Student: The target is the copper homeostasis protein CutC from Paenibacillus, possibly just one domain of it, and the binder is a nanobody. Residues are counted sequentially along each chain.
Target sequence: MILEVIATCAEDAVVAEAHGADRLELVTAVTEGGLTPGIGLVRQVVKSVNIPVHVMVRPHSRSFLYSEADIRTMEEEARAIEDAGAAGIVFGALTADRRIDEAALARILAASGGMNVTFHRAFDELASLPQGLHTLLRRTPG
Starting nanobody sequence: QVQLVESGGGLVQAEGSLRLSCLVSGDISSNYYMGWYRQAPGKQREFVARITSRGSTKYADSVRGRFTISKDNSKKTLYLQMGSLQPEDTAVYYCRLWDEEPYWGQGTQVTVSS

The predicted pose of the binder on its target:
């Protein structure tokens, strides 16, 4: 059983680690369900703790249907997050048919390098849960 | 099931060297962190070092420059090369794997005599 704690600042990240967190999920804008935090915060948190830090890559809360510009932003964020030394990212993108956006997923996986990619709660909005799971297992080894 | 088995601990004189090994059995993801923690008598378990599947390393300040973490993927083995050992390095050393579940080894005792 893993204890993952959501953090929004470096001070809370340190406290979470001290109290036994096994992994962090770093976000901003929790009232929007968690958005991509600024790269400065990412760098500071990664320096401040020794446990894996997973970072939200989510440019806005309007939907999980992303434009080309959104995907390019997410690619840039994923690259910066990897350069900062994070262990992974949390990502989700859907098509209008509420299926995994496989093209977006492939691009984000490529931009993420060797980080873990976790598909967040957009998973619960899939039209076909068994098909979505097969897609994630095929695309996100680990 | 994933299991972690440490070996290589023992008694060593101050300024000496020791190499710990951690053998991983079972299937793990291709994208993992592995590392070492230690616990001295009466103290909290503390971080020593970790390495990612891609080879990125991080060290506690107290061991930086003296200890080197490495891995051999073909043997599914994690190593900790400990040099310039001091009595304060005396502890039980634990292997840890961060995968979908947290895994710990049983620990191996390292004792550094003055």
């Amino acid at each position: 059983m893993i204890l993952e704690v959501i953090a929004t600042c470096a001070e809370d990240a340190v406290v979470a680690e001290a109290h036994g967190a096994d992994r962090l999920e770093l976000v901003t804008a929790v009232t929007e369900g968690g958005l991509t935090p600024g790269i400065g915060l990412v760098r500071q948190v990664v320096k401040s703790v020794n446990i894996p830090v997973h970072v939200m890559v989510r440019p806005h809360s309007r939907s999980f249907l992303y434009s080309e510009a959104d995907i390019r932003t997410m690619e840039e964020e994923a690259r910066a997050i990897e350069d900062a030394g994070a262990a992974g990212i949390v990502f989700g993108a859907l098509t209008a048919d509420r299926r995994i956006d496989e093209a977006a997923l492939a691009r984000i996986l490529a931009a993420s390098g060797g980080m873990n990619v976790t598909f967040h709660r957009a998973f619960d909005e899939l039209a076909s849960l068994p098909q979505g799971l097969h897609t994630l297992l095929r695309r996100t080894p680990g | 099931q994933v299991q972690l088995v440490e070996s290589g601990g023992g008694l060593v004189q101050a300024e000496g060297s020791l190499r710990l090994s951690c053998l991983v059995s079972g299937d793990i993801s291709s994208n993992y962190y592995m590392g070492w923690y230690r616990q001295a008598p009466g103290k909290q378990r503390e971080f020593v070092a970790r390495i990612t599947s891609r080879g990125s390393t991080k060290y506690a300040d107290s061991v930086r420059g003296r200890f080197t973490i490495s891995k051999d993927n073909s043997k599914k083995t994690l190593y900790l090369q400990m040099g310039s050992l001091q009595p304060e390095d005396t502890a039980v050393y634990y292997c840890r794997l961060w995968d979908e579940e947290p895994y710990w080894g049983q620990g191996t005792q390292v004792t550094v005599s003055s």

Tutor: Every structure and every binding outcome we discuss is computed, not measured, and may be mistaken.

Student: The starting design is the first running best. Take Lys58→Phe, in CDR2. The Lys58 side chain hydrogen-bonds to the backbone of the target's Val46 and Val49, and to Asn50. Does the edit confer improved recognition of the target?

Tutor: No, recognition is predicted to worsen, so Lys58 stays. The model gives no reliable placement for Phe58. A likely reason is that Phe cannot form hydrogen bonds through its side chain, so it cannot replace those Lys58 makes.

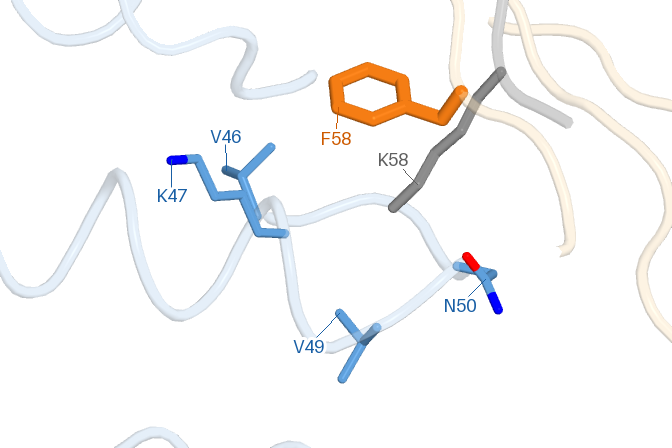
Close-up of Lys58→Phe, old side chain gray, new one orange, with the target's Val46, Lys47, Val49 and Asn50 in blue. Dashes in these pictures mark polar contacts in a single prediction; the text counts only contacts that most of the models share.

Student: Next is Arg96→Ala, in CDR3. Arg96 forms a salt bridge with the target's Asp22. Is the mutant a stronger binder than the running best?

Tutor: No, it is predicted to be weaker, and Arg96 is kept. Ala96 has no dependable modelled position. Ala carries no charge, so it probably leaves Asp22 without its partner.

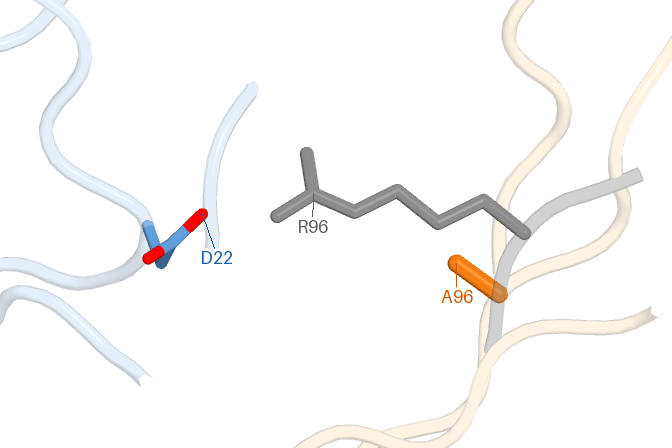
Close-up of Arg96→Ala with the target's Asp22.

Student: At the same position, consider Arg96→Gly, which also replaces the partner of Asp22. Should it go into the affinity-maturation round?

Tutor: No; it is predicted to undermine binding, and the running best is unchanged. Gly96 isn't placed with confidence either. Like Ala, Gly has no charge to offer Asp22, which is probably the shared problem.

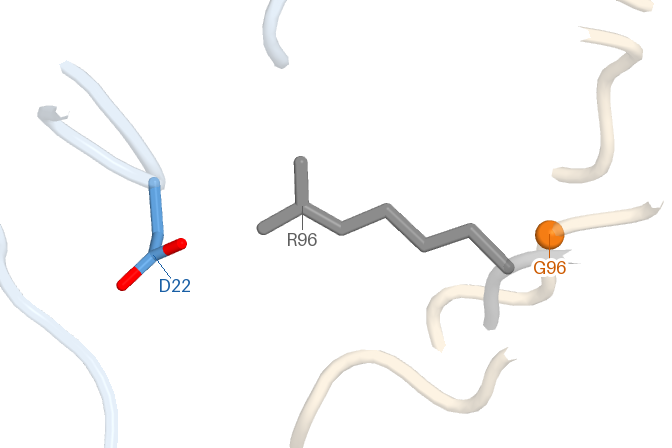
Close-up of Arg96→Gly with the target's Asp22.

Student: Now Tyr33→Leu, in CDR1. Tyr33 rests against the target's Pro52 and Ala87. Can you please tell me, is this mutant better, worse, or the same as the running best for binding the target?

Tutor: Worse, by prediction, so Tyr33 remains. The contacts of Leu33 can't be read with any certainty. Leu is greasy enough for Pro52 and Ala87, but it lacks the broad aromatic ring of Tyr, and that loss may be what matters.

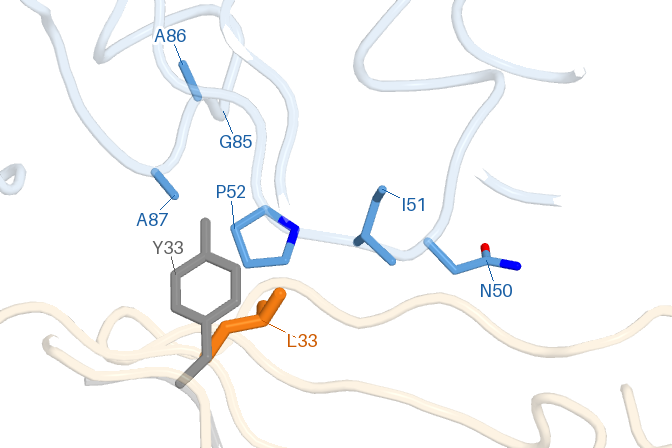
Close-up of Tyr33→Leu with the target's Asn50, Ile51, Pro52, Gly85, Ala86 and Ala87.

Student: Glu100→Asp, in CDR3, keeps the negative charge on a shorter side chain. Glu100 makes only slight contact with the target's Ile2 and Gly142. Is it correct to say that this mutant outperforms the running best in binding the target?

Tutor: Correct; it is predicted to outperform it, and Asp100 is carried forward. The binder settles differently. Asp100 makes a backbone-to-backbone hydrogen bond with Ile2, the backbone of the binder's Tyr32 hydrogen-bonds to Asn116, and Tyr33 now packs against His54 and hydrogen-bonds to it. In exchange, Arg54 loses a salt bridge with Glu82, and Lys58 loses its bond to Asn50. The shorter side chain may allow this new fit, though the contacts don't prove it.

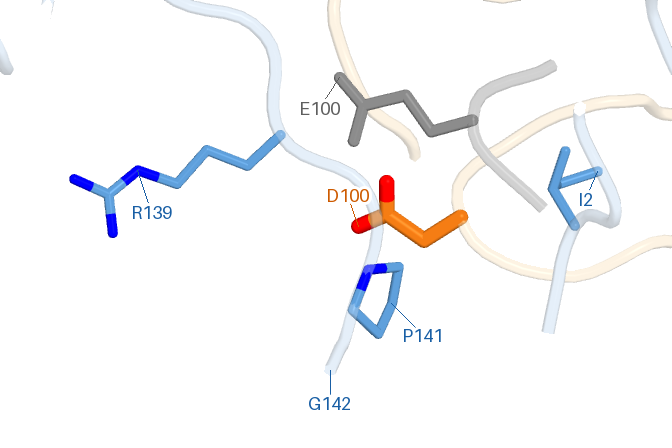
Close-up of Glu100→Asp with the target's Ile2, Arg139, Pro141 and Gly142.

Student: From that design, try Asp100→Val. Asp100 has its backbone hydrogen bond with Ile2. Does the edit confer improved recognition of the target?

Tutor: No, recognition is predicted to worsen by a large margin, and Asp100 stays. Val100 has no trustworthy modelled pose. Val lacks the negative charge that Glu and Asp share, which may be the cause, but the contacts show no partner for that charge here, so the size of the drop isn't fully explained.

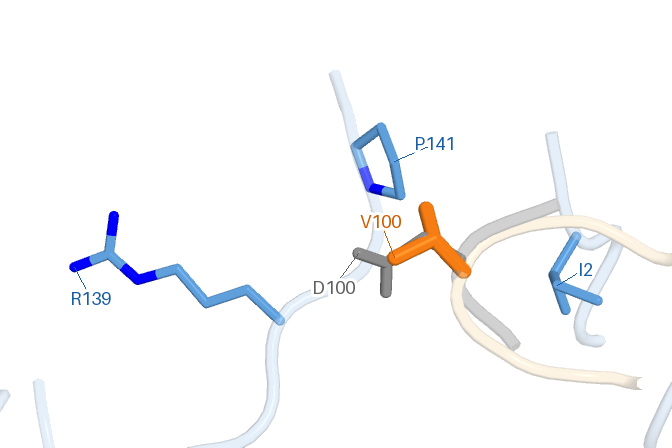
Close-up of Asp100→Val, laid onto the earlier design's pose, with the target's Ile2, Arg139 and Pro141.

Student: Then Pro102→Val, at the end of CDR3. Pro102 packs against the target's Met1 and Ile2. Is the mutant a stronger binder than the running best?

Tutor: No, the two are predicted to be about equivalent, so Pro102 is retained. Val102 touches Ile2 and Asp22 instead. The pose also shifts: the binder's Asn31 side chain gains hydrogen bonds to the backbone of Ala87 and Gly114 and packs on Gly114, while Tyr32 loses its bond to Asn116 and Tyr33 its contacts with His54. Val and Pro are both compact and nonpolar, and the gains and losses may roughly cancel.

+-------+

» Task: Beginning with the top line of the data above, output every line exactly until the one that contains "structure tokens, strides", and include that one too.

» Your response:
Student: The target is the copper homeostasis protein CutC from Paenibacillus, possibly just one domain of it, and the binder is a nanobody. Residues are counted sequentially along each chain.
Target sequence: MILEVIATCAEDAVVAEAHGADRLELVTAVTEGGLTPGIGLVRQVVKSVNIPVHVMVRPHSRSFLYSEADIRTMEEEARAIEDAGAAGIVFGALTADRRIDEAALARILAASGGMNVTFHRAFDELASLPQGLHTLLRRTPG
Starting nanobody sequence: QVQLVESGGGLVQAEGSLRLSCLVSGDISSNYYMGWYRQAPGKQREFVARITSRGSTKYADSVRGRFTISKDNSKKTLYLQMGSLQPEDTAVYYCRLWDEEPYWGQGTQVTVSS

The predicted pose of the binder on its target:
């Protein structure tokens, strides 16, 4: 059983680690369900703790249907997050048919390098849960 | 099931060297962190070092420059090369794997005599 704690600042990240967190999920804008935090915060948190830090890559809360510009932003964020030394990212993108956006997923996986990619709660909005799971297992080894 | 088995601990004189090994059995993801923690008598378990599947390393300040973490993927083995050992390095050393579940080894005792 893993204890993952959501953090929004470096001070809370340190406290979470001290109290036994096994992994962090770093976000901003929790009232929007968690958005991509600024790269400065990412760098500071990664320096401040020794446990894996997973970072939200989510440019806005309007939907999980992303434009080309959104995907390019997410690619840039994923690259910066990897350069900062994070262990992974949390990502989700859907098509209008509420299926995994496989093209977006492939691009984000490529931009993420060797980080873990976790598909967040957009998973619960899939039209076909068994098909979505097969897609994630095929695309996100680990 | 994933299991972690440490070996290589023992008694060593101050300024000496020791190499710990951690053998991983079972299937793990291709994208993992592995590392070492230690616990001295009466103290909290503390971080020593970790390495990612891609080879990125991080060290506690107290061991930086003296200890080197490495891995051999073909043997599914994690190593900790400990040099310039001091009595304060005396502890039980634990292997840890961060995968979908947290895994710990049983620990191996390292004792550094003055």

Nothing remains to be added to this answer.